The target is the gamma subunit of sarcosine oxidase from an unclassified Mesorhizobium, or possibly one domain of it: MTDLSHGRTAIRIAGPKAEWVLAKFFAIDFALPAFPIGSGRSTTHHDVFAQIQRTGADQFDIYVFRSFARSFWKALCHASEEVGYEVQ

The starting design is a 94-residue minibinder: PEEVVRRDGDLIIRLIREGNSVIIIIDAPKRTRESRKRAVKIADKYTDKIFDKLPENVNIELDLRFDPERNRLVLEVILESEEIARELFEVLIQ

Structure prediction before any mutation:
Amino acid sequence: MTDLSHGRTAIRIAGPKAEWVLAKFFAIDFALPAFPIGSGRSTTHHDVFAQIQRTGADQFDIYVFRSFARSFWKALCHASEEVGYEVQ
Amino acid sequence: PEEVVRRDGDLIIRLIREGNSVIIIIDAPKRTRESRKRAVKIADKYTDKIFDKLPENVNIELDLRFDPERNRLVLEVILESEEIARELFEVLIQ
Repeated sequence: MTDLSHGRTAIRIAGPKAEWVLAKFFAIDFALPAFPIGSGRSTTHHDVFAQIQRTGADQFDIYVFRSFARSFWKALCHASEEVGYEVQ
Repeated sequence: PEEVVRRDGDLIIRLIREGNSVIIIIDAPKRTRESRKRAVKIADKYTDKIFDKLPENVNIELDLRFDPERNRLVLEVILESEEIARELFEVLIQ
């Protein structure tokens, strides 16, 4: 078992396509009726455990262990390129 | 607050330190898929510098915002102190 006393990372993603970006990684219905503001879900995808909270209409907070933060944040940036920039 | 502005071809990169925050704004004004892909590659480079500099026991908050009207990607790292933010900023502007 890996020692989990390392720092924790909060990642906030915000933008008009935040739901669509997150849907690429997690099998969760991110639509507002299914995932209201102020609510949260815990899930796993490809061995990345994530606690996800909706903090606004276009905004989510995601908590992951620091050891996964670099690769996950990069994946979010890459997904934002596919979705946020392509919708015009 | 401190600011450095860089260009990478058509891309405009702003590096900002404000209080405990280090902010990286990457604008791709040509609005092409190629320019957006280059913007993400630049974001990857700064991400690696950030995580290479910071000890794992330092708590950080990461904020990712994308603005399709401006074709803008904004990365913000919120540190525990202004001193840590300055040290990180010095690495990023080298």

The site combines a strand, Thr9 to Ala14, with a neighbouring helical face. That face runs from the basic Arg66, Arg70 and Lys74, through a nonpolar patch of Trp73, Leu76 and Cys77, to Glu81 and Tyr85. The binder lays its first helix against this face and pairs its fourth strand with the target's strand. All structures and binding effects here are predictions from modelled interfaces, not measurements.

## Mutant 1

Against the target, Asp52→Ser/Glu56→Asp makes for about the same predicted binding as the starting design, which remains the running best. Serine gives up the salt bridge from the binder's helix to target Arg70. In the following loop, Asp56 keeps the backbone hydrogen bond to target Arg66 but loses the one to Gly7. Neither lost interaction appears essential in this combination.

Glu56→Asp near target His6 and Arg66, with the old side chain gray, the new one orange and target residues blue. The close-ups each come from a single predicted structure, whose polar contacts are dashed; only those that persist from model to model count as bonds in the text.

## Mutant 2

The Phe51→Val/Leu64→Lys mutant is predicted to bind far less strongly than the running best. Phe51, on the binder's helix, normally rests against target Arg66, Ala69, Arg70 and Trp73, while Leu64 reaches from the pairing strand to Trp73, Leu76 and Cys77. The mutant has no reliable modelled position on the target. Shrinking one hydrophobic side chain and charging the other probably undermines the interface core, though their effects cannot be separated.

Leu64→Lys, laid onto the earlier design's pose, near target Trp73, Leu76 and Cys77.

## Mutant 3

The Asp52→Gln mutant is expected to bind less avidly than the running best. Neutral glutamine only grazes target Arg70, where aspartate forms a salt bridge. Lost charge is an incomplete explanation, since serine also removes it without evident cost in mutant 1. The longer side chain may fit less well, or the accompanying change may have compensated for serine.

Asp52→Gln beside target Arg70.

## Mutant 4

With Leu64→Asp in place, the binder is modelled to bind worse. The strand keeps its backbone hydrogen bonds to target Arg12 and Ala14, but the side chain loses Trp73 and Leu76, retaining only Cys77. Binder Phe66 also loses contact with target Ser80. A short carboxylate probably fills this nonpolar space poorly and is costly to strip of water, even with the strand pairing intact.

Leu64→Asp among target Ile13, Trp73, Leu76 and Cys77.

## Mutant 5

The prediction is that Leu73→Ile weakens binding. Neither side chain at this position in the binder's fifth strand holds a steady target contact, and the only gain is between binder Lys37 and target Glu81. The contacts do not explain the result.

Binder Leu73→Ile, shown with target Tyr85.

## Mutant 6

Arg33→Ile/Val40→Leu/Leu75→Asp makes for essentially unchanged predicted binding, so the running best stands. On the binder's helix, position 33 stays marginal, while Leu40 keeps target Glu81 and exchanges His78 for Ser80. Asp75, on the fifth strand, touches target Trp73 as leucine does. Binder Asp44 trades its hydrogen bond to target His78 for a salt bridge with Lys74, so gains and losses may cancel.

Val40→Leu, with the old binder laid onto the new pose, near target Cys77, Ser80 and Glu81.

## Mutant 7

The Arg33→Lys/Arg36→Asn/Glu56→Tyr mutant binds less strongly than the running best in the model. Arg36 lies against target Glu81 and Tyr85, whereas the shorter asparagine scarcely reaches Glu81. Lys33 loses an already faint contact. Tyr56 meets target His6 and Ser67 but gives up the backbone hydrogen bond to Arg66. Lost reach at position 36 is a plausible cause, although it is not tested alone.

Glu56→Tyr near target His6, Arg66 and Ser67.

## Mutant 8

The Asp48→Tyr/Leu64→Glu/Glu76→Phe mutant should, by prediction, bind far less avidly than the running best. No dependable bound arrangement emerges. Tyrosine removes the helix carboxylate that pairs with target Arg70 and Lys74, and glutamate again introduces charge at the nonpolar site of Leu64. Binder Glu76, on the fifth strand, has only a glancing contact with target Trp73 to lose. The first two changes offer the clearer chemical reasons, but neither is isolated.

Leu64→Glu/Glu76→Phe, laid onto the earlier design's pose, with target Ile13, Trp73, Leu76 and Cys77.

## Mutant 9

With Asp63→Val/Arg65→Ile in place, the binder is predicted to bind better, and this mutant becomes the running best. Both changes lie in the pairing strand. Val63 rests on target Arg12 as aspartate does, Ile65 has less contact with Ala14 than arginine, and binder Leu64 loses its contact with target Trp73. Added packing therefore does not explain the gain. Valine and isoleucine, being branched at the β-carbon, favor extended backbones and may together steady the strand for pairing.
----
### EXERCISE
Please retype the data above exactly, including every line.

### TASK SOLUTION
The target is the gamma subunit of sarcosine oxidase from an unclassified Mesorhizobium, or possibly one domain of it: MTDLSHGRTAIRIAGPKAEWVLAKFFAIDFALPAFPIGSGRSTTHHDVFAQIQRTGADQFDIYVFRSFARSFWKALCHASEEVGYEVQ

The starting design is a 94-residue minibinder: PEEVVRRDGDLIIRLIREGNSVIIIIDAPKRTRESRKRAVKIADKYTDKIFDKLPENVNIELDLRFDPERNRLVLEVILESEEIARELFEVLIQ

Structure prediction before any mutation:
Amino acid sequence: MTDLSHGRTAIRIAGPKAEWVLAKFFAIDFALPAFPIGSGRSTTHHDVFAQIQRTGADQFDIYVFRSFARSFWKALCHASEEVGYEVQ
Amino acid sequence: PEEVVRRDGDLIIRLIREGNSVIIIIDAPKRTRESRKRAVKIADKYTDKIFDKLPENVNIELDLRFDPERNRLVLEVILESEEIARELFEVLIQ
Repeated sequence: MTDLSHGRTAIRIAGPKAEWVLAKFFAIDFALPAFPIGSGRSTTHHDVFAQIQRTGADQFDIYVFRSFARSFWKALCHASEEVGYEVQ
Repeated sequence: PEEVVRRDGDLIIRLIREGNSVIIIIDAPKRTRESRKRAVKIADKYTDKIFDKLPENVNIELDLRFDPERNRLVLEVILESEEIARELFEVLIQ
């Protein structure tokens, strides 16, 4: 078992396509009726455990262990390129 | 607050330190898929510098915002102190 006393990372993603970006990684219905503001879900995808909270209409907070933060944040940036920039 | 502005071809990169925050704004004004892909590659480079500099026991908050009207990607790292933010900023502007 890996020692989990390392720092924790909060990642906030915000933008008009935040739901669509997150849907690429997690099998969760991110639509507002299914995932209201102020609510949260815990899930796993490809061995990345994530606690996800909706903090606004276009905004989510995601908590992951620091050891996964670099690769996950990069994946979010890459997904934002596919979705946020392509919708015009 | 401190600011450095860089260009990478058509891309405009702003590096900002404000209080405990280090902010990286990457604008791709040509609005092409190629320019957006280059913007993400630049974001990857700064991400690696950030995580290479910071000890794992330092708590950080990461904020990712994308603005399709401006074709803008904004990365913000919120540190525990202004001193840590300055040290990180010095690495990023080298």

The site combines a strand, Thr9 to Ala14, with a neighbouring helical face. That face runs from the basic Arg66, Arg70 and Lys74, through a nonpolar patch of Trp73, Leu76 and Cys77, to Glu81 and Tyr85. The binder lays its first helix against this face and pairs its fourth strand with the target's strand. All structures and binding effects here are predictions from modelled interfaces, not measurements.

## Mutant 1

Against the target, Asp52→Ser/Glu56→Asp makes for about the same predicted binding as the starting design, which remains the running best. Serine gives up the salt bridge from the binder's helix to target Arg70. In the following loop, Asp56 keeps the backbone hydrogen bond to target Arg66 but loses the one to Gly7. Neither lost interaction appears essential in this combination.

Glu56→Asp near target His6 and Arg66, with the old side chain gray, the new one orange and target residues blue. The close-ups each come from a single predicted structure, whose polar contacts are dashed; only those that persist from model to model count as bonds in the text.

## Mutant 2

The Phe51→Val/Leu64→Lys mutant is predicted to bind far less strongly than the running best. Phe51, on the binder's helix, normally rests against target Arg66, Ala69, Arg70 and Trp73, while Leu64 reaches from the pairing strand to Trp73, Leu76 and Cys77. The mutant has no reliable modelled position on the target. Shrinking one hydrophobic side chain and charging the other probably undermines the interface core, though their effects cannot be separated.

Leu64→Lys, laid onto the earlier design's pose, near target Trp73, Leu76 and Cys77.

## Mutant 3

The Asp52→Gln mutant is expected to bind less avidly than the running best. Neutral glutamine only grazes target Arg70, where aspartate forms a salt bridge. Lost charge is an incomplete explanation, since serine also removes it without evident cost in mutant 1. The longer side chain may fit less well, or the accompanying change may have compensated for serine.

Asp52→Gln beside target Arg70.

## Mutant 4

With Leu64→Asp in place, the binder is modelled to bind worse. The strand keeps its backbone hydrogen bonds to target Arg12 and Ala14, but the side chain loses Trp73 and Leu76, retaining only Cys77. Binder Phe66 also loses contact with target Ser80. A short carboxylate probably fills this nonpolar space poorly and is costly to strip of water, even with the strand pairing intact.

Leu64→Asp among target Ile13, Trp73, Leu76 and Cys77.

## Mutant 5

The prediction is that Leu73→Ile weakens binding. Neither side chain at this position in the binder's fifth strand holds a steady target contact, and the only gain is between binder Lys37 and target Glu81. The contacts do not explain the result.

Binder Leu73→Ile, shown with target Tyr85.

## Mutant 6

Arg33→Ile/Val40→Leu/Leu75→Asp makes for essentially unchanged predicted binding, so the running best stands. On the binder's helix, position 33 stays marginal, while Leu40 keeps target Glu81 and exchanges His78 for Ser80. Asp75, on the fifth strand, touches target Trp73 as leucine does. Binder Asp44 trades its hydrogen bond to target His78 for a salt bridge with Lys74, so gains and losses may cancel.

Val40→Leu, with the old binder laid onto the new pose, near target Cys77, Ser80 and Glu81.

## Mutant 7

The Arg33→Lys/Arg36→Asn/Glu56→Tyr mutant binds less strongly than the running best in the model. Arg36 lies against target Glu81 and Tyr85, whereas the shorter asparagine scarcely reaches Glu81. Lys33 loses an already faint contact. Tyr56 meets target His6 and Ser67 but gives up the backbone hydrogen bond to Arg66. Lost reach at position 36 is a plausible cause, although it is not tested alone.

Glu56→Tyr near target His6, Arg66 and Ser67.

## Mutant 8

The Asp48→Tyr/Leu64→Glu/Glu76→Phe mutant should, by prediction, bind far less avidly than the running best. No dependable bound arrangement emerges. Tyrosine removes the helix carboxylate that pairs with target Arg70 and Lys74, and glutamate again introduces charge at the nonpolar site of Leu64. Binder Glu76, on the fifth strand, has only a glancing contact with target Trp73 to lose. The first two changes offer the clearer chemical reasons, but neither is isolated.

Leu64→Glu/Glu76→Phe, laid onto the earlier design's pose, with target Ile13, Trp73, Leu76 and Cys77.

## Mutant 9

With Asp63→Val/Arg65→Ile in place, the binder is predicted to bind better, and this mutant becomes the running best. Both changes lie in the pairing strand. Val63 rests on target Arg12 as aspartate does, Ile65 has less contact with Ala14 than arginine, and binder Leu64 loses its contact with target Trp73. Added packing therefore does not explain the gain. Valine and isoleucine, being branched at the β-carbon, favor extended backbones and may together steady the strand for pairing.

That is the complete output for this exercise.